Exercise description: Wherever the word "Amino" appears in the entries, copy the whole line.

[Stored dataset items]
━━━━━━━━━━━━━━━━━━━━━━━━━━━━━━

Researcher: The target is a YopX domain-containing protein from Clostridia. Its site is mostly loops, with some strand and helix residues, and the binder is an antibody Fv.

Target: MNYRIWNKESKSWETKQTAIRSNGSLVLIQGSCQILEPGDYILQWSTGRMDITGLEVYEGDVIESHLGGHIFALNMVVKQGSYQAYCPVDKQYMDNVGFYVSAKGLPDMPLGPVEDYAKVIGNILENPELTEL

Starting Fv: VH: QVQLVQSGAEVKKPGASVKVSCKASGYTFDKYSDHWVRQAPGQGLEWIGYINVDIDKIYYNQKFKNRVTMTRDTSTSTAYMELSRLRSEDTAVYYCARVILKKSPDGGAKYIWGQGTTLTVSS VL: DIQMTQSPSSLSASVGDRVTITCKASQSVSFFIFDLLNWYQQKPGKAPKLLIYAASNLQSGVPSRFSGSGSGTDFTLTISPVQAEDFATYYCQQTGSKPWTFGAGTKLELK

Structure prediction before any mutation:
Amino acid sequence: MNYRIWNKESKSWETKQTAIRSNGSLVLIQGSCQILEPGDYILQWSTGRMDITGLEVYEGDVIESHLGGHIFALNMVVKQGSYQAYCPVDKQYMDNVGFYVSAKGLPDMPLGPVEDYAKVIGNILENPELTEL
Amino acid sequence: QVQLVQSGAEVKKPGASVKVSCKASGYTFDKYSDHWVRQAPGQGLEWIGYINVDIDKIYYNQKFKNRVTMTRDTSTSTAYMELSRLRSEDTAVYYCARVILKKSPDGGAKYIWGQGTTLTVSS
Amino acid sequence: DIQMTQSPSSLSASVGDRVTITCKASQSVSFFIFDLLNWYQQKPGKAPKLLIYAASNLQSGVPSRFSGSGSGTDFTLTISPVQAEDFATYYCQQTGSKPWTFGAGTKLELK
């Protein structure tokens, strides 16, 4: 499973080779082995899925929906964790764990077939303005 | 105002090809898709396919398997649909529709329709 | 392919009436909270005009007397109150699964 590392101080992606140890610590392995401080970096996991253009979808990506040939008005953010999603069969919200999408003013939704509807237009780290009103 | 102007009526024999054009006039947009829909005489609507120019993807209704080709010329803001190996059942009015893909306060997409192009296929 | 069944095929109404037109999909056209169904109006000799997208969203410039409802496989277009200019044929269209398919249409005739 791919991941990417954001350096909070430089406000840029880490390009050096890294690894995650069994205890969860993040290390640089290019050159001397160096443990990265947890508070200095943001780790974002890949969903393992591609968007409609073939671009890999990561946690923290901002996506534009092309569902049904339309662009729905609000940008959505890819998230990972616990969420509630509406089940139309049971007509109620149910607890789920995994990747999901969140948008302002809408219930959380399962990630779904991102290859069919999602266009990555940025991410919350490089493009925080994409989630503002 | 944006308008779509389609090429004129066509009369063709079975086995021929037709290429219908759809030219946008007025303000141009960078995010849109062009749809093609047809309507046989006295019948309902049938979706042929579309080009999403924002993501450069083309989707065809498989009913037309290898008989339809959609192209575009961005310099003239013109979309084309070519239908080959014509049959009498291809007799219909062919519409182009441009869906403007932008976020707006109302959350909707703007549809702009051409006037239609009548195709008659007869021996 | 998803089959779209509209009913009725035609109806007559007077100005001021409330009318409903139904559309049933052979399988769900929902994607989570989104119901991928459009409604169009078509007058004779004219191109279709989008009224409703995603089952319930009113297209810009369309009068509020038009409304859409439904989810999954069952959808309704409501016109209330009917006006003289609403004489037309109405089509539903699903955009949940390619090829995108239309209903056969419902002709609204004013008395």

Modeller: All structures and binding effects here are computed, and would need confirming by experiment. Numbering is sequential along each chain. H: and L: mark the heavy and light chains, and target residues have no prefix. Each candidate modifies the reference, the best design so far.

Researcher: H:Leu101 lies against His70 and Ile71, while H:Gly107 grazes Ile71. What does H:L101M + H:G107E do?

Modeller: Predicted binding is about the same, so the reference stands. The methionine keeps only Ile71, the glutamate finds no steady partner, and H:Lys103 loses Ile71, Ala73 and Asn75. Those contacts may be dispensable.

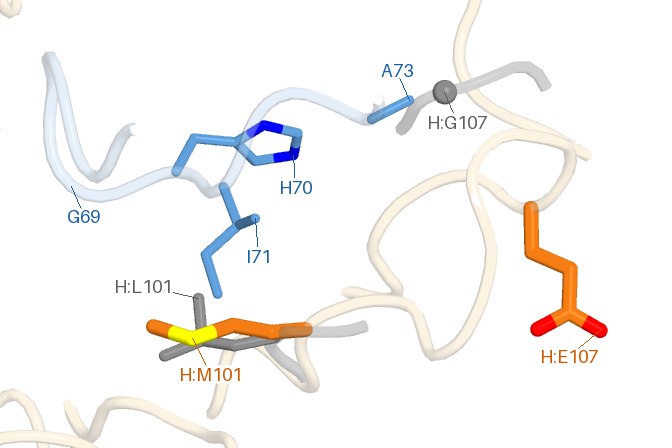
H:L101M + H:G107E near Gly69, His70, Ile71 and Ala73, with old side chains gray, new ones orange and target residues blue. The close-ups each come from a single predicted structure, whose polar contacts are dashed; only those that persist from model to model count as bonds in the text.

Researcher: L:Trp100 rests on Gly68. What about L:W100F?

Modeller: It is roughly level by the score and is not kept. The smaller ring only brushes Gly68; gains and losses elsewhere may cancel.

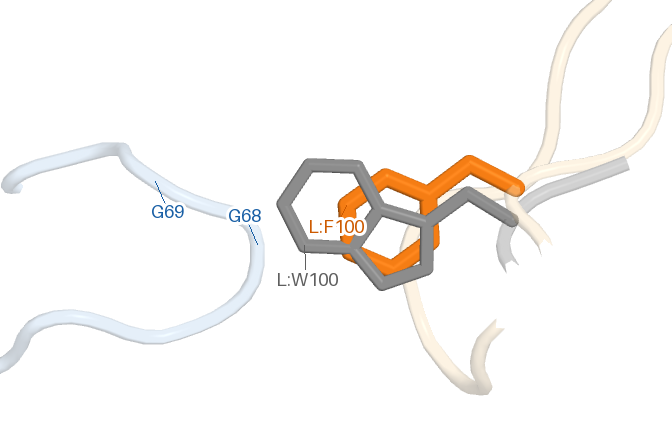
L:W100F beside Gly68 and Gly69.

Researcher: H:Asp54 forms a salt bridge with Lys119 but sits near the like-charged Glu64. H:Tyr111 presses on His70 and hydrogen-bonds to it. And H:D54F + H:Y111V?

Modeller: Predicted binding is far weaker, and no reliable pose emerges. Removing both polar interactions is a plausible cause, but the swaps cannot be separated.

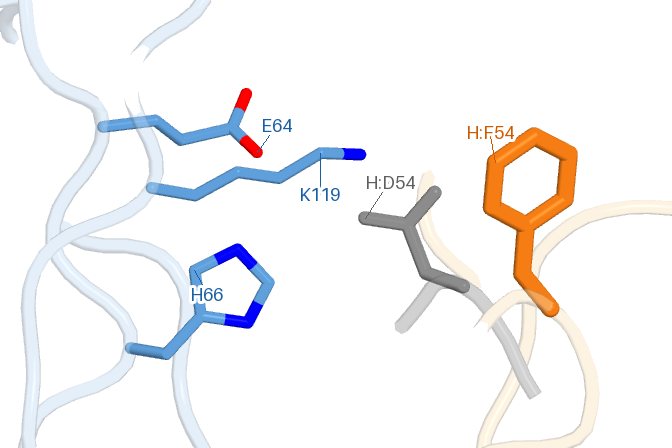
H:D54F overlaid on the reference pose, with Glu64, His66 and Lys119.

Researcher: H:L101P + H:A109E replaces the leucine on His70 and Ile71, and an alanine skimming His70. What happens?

━━━━━━━━━━━━━━━━━━━━━━━━━━━━━━

Exercise answer:
Amino acid sequence: MNYRIWNKESKSWETKQTAIRSNGSLVLIQGSCQILEPGDYILQWSTGRMDITGLEVYEGDVIESHLGGHIFALNMVVKQGSYQAYCPVDKQYMDNVGFYVSAKGLPDMPLGPVEDYAKVIGNILENPELTEL
Amino acid sequence: QVQLVQSGAEVKKPGASVKVSCKASGYTFDKYSDHWVRQAPGQGLEWIGYINVDIDKIYYNQKFKNRVTMTRDTSTSTAYMELSRLRSEDTAVYYCARVILKKSPDGGAKYIWGQGTTLTVSS
Amino acid sequence: DIQMTQSPSSLSASVGDRVTITCKASQSVSFFIFDLLNWYQQKPGKAPKLLIYAASNLQSGVPSRFSGSGSGTDFTLTISPVQAEDFATYYCQQTGSKPWTFGAGTKLELK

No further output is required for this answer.